[Start of section]

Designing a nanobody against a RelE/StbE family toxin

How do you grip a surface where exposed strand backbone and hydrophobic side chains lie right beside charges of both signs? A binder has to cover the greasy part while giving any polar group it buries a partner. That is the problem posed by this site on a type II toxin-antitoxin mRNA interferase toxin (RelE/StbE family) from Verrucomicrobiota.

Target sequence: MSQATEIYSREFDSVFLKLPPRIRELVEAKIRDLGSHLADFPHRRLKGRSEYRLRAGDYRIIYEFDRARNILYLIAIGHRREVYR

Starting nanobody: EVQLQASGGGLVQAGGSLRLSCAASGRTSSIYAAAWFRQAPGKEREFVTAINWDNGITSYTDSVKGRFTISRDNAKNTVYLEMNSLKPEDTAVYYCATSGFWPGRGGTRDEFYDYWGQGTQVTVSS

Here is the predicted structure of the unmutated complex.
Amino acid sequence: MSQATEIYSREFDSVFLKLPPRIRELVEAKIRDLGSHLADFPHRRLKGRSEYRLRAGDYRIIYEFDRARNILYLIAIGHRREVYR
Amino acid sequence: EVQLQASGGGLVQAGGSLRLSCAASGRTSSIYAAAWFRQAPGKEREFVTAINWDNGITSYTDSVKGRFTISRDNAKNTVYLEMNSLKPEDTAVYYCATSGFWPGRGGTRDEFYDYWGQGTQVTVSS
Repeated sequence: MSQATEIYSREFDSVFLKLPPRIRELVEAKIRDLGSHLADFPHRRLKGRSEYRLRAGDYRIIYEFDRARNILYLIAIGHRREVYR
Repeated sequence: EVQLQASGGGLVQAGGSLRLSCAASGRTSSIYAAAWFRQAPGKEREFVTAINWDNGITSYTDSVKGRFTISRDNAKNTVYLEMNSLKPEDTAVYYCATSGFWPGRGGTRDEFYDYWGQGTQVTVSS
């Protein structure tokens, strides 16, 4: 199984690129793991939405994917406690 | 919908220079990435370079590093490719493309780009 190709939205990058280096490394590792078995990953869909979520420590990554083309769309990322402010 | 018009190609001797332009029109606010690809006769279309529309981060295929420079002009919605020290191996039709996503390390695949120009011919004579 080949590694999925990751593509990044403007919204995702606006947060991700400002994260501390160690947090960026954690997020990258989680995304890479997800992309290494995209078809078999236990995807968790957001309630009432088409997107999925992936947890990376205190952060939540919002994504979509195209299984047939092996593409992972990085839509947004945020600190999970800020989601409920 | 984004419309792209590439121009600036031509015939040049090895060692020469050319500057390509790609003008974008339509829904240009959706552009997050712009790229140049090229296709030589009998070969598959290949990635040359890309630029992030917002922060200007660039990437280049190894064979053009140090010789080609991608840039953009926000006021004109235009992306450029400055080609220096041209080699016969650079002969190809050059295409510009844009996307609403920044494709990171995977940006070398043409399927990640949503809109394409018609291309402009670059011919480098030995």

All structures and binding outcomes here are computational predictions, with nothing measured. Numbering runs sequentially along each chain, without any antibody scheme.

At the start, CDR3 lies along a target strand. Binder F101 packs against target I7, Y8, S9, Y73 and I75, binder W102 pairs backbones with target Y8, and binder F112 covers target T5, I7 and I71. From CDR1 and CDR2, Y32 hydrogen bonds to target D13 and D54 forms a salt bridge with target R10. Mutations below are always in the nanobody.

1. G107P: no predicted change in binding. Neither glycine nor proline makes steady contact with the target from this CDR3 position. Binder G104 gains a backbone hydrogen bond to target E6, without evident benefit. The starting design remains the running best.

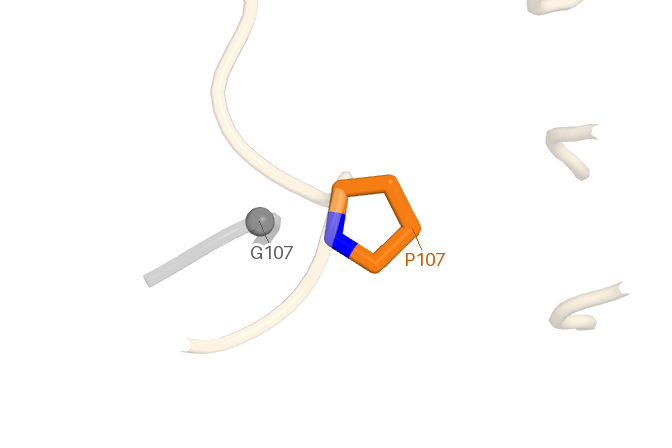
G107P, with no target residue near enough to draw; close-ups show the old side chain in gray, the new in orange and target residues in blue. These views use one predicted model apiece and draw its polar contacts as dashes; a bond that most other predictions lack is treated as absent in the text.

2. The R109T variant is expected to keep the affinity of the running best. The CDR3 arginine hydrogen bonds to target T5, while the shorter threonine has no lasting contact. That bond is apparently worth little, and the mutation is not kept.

[End of section]

* **What is needed**
Reproduce all lines from the records above that include the word "StbE".

* **Result of the exercise**
Designing a nanobody against a RelE/StbE family toxin
How do you grip a surface where exposed strand backbone and hydrophobic side chains lie right beside charges of both signs? A binder has to cover the greasy part while giving any polar group it buries a partner. That is the problem posed by this site on a type II toxin-antitoxin mRNA interferase toxin (RelE/StbE family) from Verrucomicrobiota.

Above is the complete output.